Records to process: Begin
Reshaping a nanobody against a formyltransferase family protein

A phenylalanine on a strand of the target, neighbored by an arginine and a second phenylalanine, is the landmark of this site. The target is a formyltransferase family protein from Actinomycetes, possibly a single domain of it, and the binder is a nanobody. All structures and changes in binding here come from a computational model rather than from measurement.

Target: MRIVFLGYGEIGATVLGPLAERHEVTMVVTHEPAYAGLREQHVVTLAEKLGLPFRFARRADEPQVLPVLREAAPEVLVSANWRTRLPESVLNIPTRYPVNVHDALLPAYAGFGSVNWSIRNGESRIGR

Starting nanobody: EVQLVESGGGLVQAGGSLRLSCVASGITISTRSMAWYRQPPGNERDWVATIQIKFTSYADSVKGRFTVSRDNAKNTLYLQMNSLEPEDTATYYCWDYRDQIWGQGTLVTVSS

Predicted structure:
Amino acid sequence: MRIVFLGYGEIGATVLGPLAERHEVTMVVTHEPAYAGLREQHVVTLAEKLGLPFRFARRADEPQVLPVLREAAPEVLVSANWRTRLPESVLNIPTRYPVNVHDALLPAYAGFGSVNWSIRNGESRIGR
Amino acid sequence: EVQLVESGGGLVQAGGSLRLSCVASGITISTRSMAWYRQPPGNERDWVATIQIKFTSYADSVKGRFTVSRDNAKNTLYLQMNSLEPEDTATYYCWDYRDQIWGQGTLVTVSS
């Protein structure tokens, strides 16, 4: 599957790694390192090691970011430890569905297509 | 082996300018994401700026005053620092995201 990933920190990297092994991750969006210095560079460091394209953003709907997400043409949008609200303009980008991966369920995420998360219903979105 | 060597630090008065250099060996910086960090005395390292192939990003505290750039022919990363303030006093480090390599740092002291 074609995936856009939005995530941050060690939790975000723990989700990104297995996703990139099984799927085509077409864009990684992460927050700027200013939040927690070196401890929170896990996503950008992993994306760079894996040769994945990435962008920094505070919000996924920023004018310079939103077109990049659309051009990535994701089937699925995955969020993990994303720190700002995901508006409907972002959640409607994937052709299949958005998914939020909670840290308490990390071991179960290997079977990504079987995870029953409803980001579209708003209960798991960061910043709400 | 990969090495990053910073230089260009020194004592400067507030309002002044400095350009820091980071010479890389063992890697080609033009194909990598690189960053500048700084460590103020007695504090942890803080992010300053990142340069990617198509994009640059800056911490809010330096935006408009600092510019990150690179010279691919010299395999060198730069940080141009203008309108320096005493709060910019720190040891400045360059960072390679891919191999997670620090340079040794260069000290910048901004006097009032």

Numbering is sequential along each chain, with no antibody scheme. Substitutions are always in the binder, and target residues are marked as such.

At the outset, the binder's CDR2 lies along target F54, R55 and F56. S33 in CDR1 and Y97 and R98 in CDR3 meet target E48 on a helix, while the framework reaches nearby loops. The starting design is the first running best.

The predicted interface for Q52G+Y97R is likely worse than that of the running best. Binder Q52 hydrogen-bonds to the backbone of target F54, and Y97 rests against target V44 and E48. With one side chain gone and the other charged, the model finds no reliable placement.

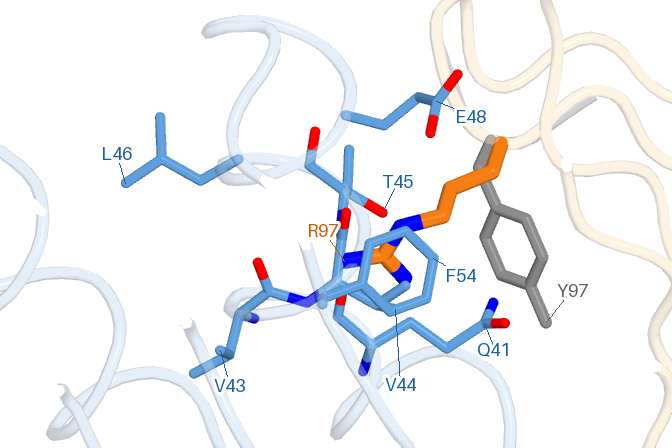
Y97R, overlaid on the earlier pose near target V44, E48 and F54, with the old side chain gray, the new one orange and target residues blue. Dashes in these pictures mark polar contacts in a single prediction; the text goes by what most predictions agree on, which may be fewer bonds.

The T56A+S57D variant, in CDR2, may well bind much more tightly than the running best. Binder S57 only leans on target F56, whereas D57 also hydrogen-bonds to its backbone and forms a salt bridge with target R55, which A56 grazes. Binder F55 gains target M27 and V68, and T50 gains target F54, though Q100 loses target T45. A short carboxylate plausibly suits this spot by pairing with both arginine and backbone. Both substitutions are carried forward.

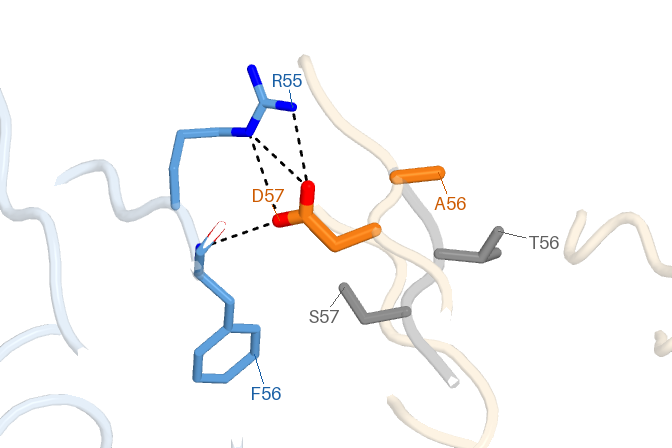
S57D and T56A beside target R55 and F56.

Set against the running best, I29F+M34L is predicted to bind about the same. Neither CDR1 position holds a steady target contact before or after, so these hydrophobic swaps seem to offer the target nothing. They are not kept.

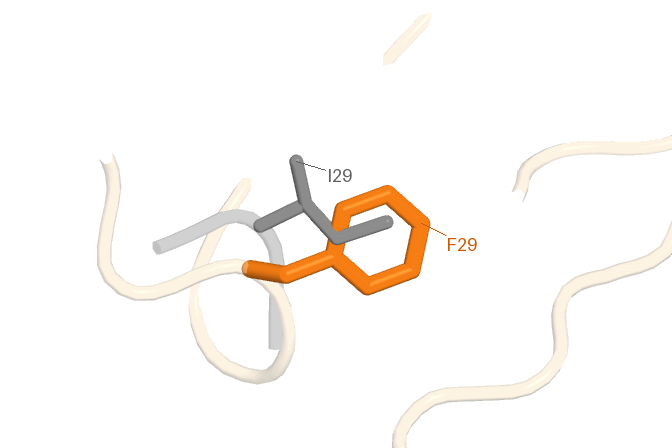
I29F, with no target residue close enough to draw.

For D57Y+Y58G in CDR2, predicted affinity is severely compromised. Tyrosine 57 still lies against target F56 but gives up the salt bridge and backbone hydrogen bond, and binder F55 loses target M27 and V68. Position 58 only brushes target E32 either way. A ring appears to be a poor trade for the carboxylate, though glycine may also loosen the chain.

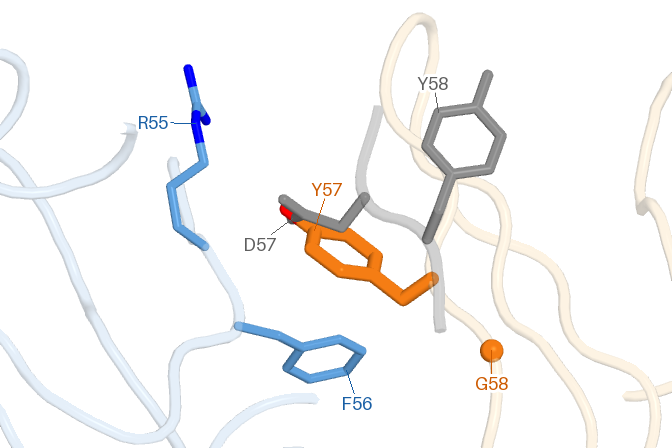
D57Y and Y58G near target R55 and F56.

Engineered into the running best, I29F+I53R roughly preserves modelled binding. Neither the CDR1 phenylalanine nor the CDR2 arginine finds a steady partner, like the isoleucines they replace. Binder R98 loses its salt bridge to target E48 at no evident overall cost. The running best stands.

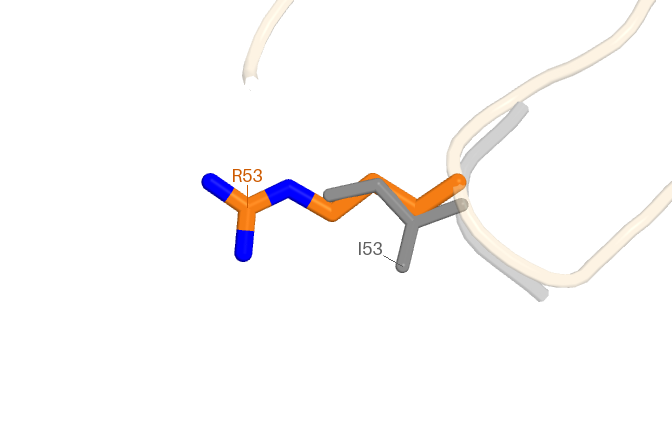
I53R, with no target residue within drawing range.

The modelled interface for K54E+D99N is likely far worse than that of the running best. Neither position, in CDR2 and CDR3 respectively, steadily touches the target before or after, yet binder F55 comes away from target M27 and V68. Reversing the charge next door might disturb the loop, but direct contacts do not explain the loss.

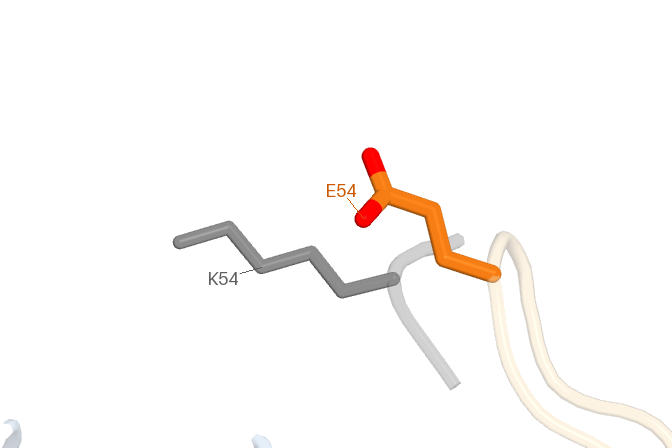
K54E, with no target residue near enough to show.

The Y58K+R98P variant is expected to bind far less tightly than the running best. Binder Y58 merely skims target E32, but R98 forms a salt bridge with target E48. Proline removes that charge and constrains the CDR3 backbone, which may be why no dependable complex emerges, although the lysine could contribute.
Records to process: End
Records to process: Begin
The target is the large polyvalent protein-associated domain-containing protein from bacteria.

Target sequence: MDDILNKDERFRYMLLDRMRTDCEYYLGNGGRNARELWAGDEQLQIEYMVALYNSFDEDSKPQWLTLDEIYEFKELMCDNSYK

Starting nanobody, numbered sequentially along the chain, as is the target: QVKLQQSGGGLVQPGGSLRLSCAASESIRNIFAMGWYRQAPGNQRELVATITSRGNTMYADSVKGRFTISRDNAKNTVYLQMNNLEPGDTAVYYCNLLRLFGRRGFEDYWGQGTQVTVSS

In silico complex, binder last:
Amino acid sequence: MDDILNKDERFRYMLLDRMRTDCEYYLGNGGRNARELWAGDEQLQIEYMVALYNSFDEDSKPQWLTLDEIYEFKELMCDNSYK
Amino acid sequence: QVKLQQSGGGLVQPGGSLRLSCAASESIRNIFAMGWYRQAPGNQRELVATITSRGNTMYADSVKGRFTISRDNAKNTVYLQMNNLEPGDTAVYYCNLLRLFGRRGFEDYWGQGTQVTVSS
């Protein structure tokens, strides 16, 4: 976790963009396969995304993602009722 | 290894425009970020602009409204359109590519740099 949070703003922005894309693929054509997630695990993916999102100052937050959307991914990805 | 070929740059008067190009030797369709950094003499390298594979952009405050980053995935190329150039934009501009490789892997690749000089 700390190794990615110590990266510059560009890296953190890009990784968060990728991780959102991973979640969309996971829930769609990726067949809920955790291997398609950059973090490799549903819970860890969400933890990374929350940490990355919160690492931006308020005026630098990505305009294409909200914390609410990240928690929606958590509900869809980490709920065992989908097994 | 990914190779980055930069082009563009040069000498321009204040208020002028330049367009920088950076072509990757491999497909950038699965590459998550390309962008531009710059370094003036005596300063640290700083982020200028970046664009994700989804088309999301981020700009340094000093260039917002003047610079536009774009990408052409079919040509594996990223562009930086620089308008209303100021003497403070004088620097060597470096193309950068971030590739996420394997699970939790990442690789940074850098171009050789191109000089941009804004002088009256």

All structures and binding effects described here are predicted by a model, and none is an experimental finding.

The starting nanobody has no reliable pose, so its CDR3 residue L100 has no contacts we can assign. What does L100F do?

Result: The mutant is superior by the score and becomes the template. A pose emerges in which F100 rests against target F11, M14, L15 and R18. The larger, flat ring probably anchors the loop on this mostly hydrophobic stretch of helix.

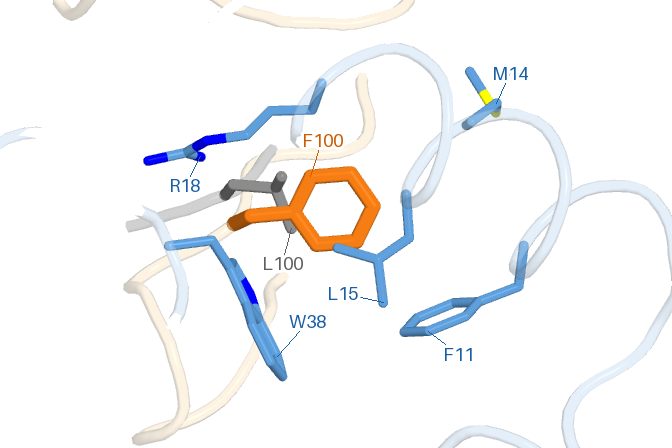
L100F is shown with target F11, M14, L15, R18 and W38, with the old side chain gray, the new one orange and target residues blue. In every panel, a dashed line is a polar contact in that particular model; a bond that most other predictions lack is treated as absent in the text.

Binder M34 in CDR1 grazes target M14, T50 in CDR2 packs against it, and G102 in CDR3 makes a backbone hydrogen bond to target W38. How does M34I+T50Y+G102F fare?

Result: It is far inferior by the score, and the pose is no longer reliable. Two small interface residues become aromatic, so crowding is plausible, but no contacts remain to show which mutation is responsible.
Records to process: End
• _Work to be completed_: For the data above, state only how many lines include the word "sequence".

• _Exercise answer_: 5